创媒广告的市场部办公室里,好容易偷空伏在桌子上小睡片刻又被电话惊醒的原智瑜,给她一声智瑜大哥叫得睡意全无,抖了一地的鸡皮疙瘩。
“我的姑奶奶,不用你道谢了,你别吵我,让我睡上半小时,我就谢谢你一家老小了!”
“这么想睡?昨天泡了一夜女人没睡?”
原智瑜气结:“你这娘们醒了没有?你几拳头把你平时千夸万夸的好姐妹打得不见了踪影,我和林茗找了一个通宵,你知不知道啊?”
江菲忽然之间气血逆行,脸色涨得发紫:“你……你说什么?”
原智瑜犹豫着,放低了声音:“凝凝的妈在不在你身边?你出来,用手机打给我。”
“我手机不见了。”
“被我扔了。”
“啊?袁大头,你这混蛋!”
这声袁大头听起来比那个智瑜大哥不知顺耳多少。原智瑜惬意地靠椅背上旋转着座椅,望着雪白的天花板微笑:“你那破机用了也有三四年了吧?该换换了,赚了钞票放银行里发霉吗?”

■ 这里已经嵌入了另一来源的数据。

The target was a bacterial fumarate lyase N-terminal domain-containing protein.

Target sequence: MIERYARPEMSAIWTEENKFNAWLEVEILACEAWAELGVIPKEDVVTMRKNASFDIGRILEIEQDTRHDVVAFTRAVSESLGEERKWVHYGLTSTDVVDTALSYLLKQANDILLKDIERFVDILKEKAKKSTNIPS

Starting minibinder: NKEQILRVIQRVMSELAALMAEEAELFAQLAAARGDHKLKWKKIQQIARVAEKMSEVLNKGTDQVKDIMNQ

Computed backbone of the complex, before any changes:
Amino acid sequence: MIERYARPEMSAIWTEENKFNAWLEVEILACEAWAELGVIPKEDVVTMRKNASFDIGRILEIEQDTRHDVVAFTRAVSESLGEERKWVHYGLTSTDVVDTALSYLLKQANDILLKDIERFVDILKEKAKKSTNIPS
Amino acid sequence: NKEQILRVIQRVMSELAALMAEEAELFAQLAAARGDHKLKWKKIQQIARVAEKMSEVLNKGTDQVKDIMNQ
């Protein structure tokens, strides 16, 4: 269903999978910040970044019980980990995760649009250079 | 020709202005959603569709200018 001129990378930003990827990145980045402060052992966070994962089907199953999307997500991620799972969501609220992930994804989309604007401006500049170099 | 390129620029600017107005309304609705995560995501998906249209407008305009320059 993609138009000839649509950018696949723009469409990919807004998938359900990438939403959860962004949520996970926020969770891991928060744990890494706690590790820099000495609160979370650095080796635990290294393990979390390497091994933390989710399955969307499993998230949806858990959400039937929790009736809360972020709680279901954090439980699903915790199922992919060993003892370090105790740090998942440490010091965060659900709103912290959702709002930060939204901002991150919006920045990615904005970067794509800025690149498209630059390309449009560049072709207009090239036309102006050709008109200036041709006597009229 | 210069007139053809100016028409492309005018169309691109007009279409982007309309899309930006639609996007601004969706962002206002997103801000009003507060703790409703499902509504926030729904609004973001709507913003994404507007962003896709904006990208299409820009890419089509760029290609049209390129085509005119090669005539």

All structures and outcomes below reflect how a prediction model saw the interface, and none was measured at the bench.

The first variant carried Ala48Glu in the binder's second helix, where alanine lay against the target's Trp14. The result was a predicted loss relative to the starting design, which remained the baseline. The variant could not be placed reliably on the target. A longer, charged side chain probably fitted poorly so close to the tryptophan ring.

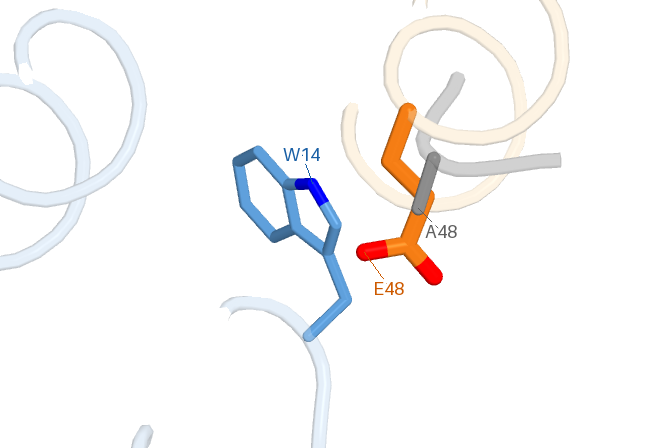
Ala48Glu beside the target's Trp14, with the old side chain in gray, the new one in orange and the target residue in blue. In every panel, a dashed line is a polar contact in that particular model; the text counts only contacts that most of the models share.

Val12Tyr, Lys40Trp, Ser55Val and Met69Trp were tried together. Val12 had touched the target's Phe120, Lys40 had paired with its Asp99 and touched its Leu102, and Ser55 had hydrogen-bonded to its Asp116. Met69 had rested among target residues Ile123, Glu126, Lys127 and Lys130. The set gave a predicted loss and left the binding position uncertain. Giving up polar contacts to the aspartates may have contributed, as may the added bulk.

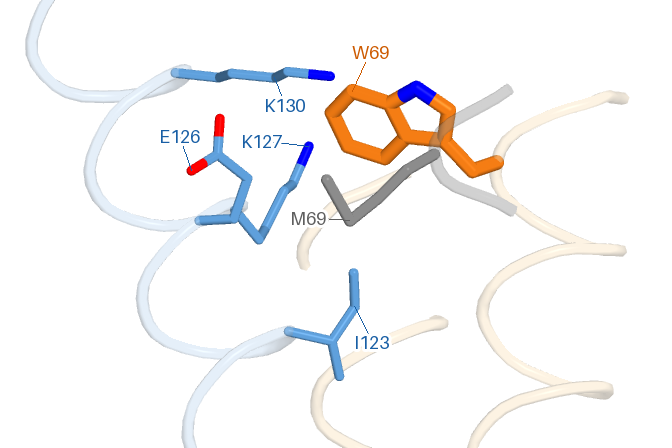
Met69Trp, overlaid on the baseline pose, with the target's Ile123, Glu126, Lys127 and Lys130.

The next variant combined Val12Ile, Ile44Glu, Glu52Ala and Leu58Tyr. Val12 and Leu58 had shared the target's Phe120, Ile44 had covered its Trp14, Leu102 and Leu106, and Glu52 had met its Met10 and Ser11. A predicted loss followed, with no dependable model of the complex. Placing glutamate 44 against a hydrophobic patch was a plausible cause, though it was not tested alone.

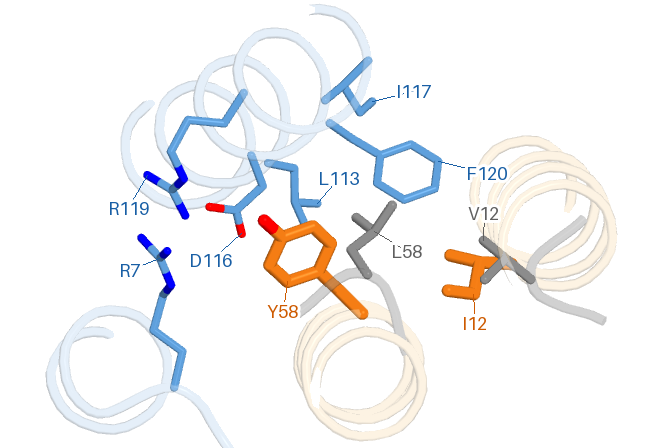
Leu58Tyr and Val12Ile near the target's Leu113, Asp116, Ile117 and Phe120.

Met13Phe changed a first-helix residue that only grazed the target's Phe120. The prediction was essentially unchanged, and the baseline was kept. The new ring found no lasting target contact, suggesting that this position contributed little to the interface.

“那是我的事!快帮我找回来!我朋友的联系方式全储存在里面呢!”
原智瑜笑着说:“手机被你摔得七零八落,我上午让人看了,说没法修了,市面上找不到这些过时配件。”
江菲晕眩。
她打了水凝烟,又摔了自己的手机?
原智瑜一语中的。
她一定疯了!
啪地挂了电话,她匆匆换鞋往外跑。
水妈妈跟在后面叫道:“喂,走这么急干嘛?”
江菲回答:“公司里正急等着我的图纸呢,上头说再不交出来就扣我半个月的工资。”
水妈妈立马催她:“快去快去!弄好了帮我找下凝凝,没事关什么机呢?越大越不像话!”
江菲冷汗直冒,慌忙敷衍:“嗯,一定手机没电了,又没带充电器……”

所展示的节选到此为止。